------ PROVIDED MATERIAL
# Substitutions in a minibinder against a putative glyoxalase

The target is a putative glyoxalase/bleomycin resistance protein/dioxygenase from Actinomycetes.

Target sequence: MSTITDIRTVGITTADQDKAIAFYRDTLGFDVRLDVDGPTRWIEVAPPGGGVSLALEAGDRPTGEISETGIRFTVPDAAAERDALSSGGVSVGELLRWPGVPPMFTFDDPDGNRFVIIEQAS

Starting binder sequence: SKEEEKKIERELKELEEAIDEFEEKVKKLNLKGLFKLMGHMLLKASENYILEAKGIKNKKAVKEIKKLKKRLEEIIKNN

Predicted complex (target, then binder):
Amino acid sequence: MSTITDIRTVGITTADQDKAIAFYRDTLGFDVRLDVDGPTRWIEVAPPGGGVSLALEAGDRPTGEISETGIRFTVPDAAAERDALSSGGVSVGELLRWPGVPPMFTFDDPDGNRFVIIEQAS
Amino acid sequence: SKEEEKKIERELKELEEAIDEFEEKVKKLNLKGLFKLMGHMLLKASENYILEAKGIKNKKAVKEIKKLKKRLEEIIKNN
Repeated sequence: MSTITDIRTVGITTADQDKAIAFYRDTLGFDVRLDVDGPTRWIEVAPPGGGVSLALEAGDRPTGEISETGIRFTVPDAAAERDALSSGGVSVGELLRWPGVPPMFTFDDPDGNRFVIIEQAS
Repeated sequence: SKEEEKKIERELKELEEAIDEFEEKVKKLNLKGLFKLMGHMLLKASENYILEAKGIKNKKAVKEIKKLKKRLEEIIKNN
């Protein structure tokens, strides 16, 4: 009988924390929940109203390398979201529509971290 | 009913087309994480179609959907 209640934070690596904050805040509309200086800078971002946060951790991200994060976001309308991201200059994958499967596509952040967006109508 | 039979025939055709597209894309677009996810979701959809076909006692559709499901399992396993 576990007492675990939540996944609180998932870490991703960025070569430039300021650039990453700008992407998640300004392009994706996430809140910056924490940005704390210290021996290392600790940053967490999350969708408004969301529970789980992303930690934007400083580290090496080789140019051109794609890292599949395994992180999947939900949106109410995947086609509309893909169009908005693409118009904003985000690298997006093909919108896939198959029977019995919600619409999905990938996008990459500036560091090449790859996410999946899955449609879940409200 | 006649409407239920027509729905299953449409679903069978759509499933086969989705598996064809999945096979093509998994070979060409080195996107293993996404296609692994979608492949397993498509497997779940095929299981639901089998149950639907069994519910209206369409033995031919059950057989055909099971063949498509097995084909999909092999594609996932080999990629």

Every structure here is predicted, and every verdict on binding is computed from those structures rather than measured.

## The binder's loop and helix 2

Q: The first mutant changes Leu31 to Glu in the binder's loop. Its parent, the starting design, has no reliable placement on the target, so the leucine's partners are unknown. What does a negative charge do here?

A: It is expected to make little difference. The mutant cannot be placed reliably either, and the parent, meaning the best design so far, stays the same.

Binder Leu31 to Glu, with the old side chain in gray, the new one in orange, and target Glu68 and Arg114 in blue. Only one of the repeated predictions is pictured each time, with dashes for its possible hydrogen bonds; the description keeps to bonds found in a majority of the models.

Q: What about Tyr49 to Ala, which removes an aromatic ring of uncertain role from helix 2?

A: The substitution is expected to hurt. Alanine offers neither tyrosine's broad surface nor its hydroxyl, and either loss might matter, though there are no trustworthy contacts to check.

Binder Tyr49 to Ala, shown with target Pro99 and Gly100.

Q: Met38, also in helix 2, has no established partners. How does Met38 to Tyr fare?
------------
------ PROVIDED MATERIAL
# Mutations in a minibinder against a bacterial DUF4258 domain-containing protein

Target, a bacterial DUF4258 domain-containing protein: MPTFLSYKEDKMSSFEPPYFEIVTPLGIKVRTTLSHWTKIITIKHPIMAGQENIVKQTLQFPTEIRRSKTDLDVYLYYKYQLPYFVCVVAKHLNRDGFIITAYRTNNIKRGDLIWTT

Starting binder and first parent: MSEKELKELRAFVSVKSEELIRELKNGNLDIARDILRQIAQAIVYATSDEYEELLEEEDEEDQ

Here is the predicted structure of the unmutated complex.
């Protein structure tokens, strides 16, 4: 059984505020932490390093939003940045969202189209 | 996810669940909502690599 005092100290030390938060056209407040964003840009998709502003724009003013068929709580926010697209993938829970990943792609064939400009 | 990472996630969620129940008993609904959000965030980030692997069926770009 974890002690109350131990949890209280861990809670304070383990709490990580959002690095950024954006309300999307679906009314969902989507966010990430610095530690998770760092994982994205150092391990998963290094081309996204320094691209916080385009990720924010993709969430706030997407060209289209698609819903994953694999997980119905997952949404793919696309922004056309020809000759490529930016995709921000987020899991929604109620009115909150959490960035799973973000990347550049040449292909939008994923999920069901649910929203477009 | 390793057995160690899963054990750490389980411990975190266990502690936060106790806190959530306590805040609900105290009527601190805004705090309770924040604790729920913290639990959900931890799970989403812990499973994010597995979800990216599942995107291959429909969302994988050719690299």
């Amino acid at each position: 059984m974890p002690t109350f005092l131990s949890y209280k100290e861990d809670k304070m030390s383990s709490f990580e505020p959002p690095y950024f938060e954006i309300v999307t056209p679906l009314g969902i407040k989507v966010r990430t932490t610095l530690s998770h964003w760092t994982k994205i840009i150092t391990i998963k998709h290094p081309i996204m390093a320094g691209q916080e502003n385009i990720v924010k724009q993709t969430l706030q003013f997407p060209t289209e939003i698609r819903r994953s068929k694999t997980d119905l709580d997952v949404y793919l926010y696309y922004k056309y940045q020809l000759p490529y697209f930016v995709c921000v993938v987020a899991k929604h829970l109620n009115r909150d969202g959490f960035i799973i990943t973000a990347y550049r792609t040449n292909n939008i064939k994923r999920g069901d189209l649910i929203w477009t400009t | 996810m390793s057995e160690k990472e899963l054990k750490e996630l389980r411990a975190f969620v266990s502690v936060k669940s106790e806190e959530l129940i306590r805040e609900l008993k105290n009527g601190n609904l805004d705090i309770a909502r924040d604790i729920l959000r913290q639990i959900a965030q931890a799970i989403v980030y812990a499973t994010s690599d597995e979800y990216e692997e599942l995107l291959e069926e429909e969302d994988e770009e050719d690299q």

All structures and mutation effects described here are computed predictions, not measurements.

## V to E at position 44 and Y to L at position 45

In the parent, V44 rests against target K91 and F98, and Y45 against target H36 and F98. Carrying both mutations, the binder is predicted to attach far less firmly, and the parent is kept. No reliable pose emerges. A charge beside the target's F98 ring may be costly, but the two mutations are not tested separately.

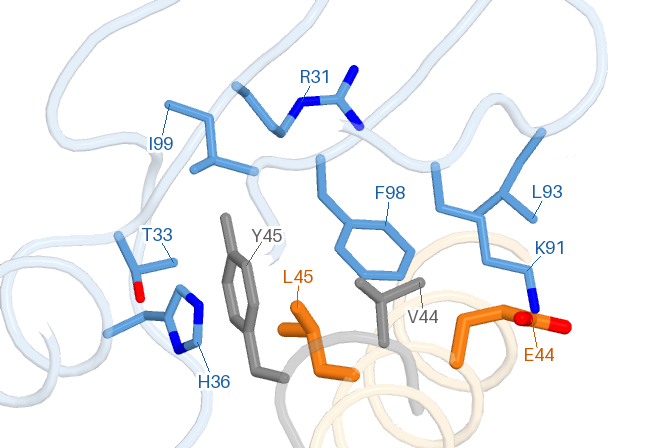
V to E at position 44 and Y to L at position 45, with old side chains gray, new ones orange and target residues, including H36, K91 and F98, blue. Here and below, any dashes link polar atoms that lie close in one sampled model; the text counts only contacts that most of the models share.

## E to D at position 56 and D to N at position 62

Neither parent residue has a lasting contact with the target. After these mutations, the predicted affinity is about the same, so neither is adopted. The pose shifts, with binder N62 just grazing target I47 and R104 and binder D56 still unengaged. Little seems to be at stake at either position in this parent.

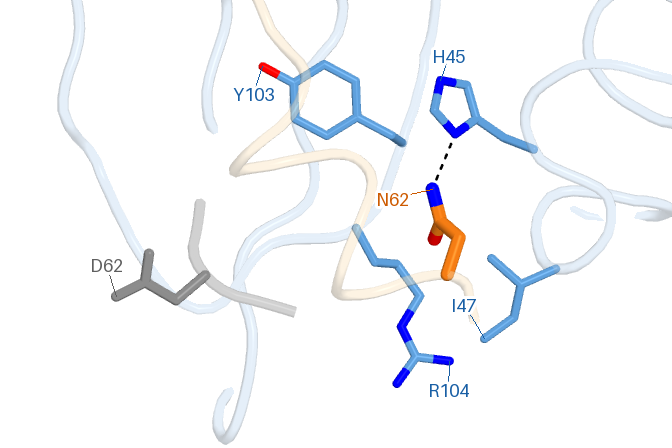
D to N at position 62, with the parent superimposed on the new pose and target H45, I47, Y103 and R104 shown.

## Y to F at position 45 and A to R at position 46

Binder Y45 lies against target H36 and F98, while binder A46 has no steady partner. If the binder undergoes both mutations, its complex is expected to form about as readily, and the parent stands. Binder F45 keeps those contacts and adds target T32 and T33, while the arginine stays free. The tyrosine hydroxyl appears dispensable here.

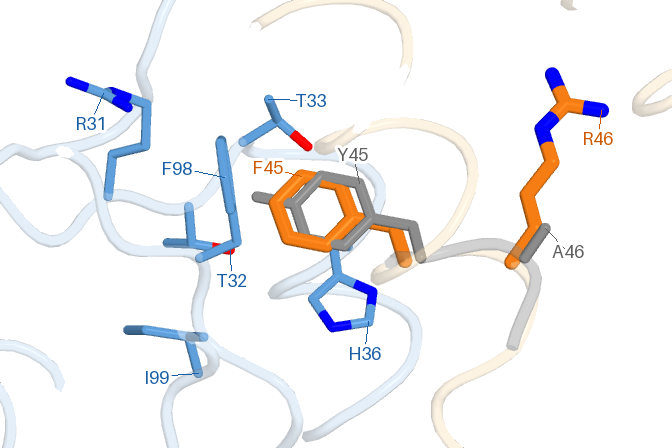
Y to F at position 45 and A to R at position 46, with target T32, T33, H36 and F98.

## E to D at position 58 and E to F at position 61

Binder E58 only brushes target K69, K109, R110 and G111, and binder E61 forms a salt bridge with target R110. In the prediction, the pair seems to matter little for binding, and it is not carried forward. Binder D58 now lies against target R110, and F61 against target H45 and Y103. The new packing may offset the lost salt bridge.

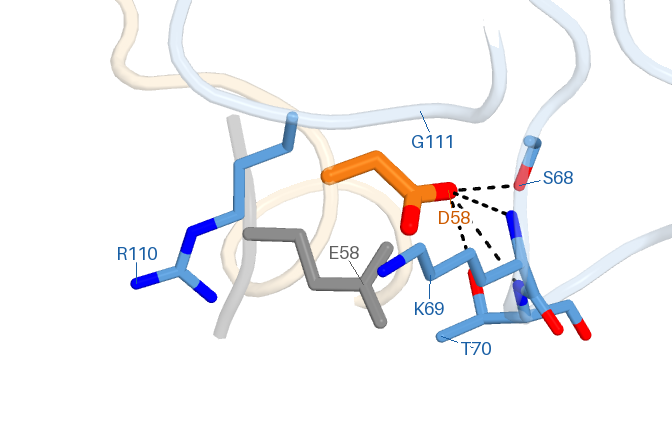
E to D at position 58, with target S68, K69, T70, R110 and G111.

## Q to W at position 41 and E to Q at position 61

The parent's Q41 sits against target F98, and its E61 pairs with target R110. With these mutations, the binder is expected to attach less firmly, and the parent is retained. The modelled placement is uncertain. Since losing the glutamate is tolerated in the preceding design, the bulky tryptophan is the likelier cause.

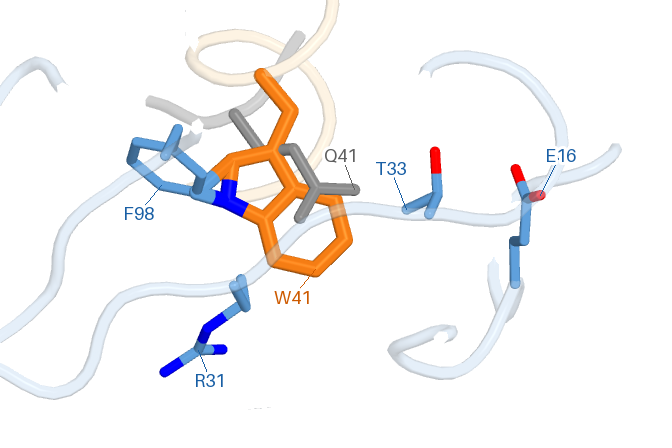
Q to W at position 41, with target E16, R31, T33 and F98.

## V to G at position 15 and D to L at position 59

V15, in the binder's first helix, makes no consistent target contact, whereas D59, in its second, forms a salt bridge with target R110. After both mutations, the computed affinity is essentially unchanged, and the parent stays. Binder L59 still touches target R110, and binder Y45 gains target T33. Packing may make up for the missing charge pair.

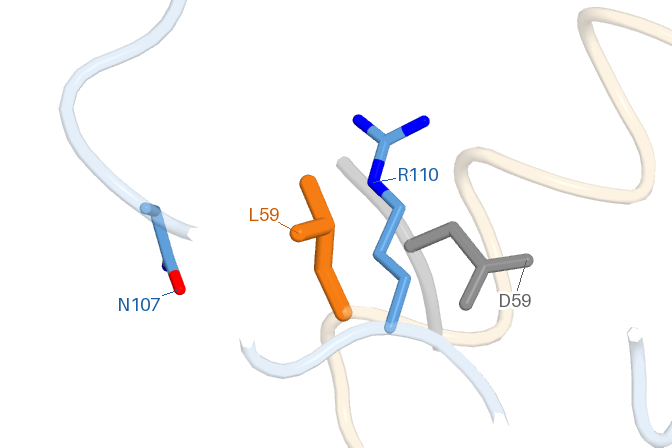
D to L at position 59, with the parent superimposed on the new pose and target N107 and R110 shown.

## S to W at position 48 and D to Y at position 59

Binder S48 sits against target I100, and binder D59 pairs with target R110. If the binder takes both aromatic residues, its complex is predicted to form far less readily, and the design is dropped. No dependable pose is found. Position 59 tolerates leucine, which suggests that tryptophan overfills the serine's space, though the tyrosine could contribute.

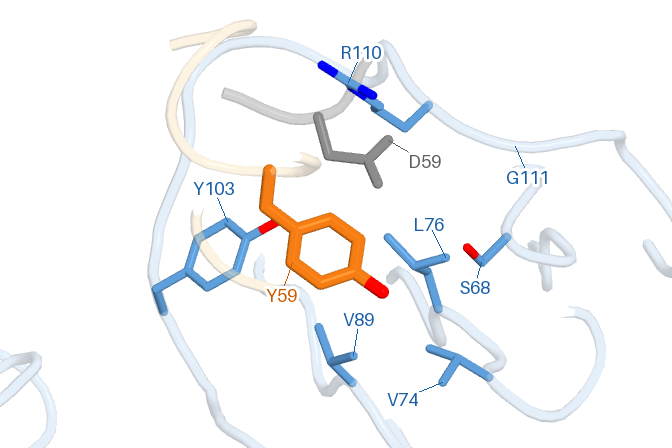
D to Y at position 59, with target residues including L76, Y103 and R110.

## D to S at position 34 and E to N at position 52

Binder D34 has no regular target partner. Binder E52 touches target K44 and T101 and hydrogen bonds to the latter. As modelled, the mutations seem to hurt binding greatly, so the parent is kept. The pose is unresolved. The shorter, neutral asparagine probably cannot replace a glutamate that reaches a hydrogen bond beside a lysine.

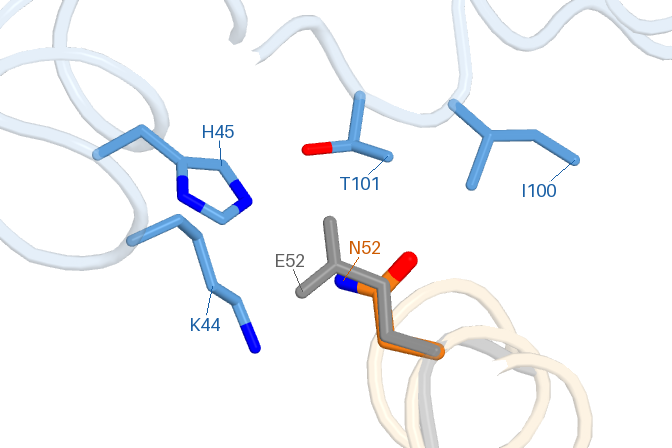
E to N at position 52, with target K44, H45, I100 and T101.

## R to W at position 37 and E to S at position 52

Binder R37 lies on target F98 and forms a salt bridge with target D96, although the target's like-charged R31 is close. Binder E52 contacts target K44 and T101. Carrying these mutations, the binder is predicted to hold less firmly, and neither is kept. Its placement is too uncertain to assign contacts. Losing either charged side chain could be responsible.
------------
## [TASK BRIEF]
Look through the material and find each line that includes "does", then copy it.

## [ANSWER TO THIS PROBLEM]
Q: The first mutant changes Leu31 to Glu in the binder's loop. Its parent, the starting design, has no reliable placement on the target, so the leucine's partners are unknown. What does a negative charge do here?
Q: Met38, also in helix 2, has no established partners. How does Met38 to Tyr fare?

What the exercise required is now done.